▶ _Dataset excerpts_
★ ★ ★ ★

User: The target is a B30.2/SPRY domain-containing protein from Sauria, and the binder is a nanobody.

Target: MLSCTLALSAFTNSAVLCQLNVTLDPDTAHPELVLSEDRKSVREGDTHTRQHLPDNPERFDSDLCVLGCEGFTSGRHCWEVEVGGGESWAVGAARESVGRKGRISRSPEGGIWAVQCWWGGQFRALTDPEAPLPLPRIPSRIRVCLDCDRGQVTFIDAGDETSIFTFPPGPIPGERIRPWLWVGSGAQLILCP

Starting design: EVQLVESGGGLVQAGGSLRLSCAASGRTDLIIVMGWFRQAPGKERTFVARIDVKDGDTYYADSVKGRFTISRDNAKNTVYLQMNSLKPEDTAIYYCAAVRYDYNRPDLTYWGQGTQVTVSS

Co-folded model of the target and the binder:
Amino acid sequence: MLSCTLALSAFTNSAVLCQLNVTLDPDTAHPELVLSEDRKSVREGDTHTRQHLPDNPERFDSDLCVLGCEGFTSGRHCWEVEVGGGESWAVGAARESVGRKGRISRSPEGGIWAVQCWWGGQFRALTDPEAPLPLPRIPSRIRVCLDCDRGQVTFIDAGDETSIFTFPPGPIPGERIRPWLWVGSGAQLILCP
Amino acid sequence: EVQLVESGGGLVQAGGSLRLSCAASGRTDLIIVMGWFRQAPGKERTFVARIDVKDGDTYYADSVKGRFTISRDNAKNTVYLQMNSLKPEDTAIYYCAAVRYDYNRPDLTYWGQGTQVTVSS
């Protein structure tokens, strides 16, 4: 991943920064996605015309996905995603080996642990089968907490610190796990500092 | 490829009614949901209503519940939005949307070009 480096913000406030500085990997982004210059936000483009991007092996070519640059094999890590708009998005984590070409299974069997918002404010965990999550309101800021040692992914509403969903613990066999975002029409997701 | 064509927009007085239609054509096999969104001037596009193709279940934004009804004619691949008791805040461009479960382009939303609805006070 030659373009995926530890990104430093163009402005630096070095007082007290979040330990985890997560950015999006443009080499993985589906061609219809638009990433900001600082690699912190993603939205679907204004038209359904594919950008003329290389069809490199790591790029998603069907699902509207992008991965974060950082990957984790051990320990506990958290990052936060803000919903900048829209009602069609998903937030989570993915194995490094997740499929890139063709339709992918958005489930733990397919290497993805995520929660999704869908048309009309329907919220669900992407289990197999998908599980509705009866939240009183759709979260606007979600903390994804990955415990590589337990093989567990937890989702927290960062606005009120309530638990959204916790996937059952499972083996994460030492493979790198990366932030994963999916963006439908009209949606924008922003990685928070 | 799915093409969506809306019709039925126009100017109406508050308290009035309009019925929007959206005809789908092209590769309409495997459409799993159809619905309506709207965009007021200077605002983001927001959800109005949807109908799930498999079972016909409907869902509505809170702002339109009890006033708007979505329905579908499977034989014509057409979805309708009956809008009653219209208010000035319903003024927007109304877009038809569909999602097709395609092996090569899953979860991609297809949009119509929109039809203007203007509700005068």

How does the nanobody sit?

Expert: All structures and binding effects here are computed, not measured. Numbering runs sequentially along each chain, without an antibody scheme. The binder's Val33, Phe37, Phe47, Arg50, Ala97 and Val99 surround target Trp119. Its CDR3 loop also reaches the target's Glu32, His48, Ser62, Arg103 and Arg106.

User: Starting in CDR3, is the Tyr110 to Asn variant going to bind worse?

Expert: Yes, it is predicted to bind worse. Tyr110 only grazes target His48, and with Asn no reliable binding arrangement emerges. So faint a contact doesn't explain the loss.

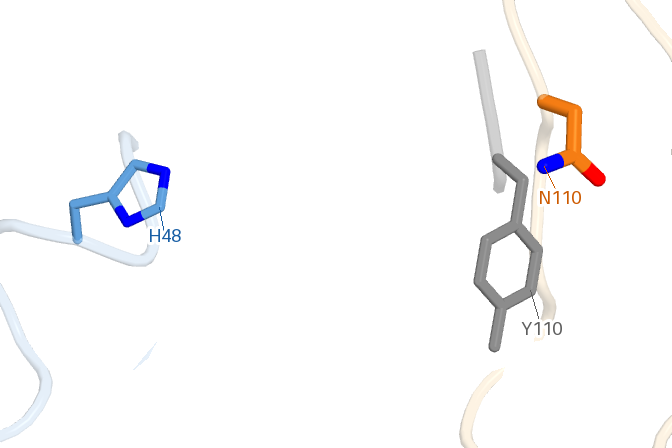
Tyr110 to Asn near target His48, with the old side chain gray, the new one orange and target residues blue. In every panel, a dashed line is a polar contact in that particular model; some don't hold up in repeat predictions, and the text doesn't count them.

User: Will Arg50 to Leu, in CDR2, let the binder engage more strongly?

★ ★ ★ ★

▶ _Your instructions_
Using the data above, tally the lines that contain the string "MLSCTLALSAFTNSAVLCQLNVTLDPDTAHPELVLSEDRKSVREGDTHTRQHLPDNPERFDSDLCVLGCEGFTSGRHCWEVEVGGGESWAVGAARESVGRKGRISRSPEGGIWAVQCWWGGQFRALTDPEAPLPLPRIPSRIRVCLDCDRGQVTFIDAGDETSIFTFPPGPIPGERIRPWLWVGSGAQLILCP" and state only the result.

▶ _Result of this task_
2